What you should do →
Copy out again, unchanged, the line that contains "K15N, with no" and every line after it down to the last line of the data.

———

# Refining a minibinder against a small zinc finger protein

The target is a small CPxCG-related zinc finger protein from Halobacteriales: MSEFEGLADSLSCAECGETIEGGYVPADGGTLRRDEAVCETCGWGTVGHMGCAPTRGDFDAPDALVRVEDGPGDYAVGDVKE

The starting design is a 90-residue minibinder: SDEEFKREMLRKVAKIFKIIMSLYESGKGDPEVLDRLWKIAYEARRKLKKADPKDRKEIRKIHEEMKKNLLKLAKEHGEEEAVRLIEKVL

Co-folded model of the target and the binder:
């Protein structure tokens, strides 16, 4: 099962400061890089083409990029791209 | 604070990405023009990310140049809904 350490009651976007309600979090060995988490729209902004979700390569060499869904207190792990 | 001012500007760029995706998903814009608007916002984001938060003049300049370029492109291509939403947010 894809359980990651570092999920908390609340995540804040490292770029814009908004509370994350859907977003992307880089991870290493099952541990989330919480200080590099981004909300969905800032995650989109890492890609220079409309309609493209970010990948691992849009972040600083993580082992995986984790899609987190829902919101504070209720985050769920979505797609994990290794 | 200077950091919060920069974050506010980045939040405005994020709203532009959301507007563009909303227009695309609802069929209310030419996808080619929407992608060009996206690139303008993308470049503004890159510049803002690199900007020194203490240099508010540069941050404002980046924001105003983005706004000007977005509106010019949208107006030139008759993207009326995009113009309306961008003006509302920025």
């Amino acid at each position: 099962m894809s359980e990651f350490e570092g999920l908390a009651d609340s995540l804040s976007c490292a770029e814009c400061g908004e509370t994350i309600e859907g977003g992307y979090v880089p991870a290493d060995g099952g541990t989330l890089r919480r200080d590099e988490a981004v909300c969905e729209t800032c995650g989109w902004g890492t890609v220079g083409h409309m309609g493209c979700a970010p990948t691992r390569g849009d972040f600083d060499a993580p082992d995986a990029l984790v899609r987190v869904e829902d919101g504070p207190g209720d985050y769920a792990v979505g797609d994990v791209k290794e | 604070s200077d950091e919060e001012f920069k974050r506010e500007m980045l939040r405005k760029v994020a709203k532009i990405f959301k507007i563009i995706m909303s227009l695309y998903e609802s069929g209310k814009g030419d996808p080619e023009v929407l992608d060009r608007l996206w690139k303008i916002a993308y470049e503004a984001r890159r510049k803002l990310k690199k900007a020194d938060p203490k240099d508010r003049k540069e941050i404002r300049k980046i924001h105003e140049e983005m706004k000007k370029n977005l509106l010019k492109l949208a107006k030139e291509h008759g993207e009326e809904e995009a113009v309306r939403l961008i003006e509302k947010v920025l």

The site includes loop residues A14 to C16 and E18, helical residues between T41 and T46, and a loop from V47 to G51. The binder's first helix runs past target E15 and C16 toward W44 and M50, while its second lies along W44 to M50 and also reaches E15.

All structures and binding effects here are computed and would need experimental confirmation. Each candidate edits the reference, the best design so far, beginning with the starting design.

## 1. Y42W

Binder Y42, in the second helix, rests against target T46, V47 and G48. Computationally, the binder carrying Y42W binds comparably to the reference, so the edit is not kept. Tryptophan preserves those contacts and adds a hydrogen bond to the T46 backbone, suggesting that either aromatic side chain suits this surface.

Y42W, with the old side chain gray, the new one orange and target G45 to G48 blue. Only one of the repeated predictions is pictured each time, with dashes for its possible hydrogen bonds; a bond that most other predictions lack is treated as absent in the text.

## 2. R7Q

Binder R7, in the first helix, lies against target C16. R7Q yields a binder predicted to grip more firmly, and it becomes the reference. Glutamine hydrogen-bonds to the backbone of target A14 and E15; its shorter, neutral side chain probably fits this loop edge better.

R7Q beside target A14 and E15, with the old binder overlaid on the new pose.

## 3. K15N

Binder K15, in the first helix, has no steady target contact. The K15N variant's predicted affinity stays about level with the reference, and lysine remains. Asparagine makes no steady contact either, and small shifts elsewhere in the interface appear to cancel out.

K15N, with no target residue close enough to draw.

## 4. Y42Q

———

Output for this exercise →
K15N, with no target residue close enough to draw.

## 4. Y42Q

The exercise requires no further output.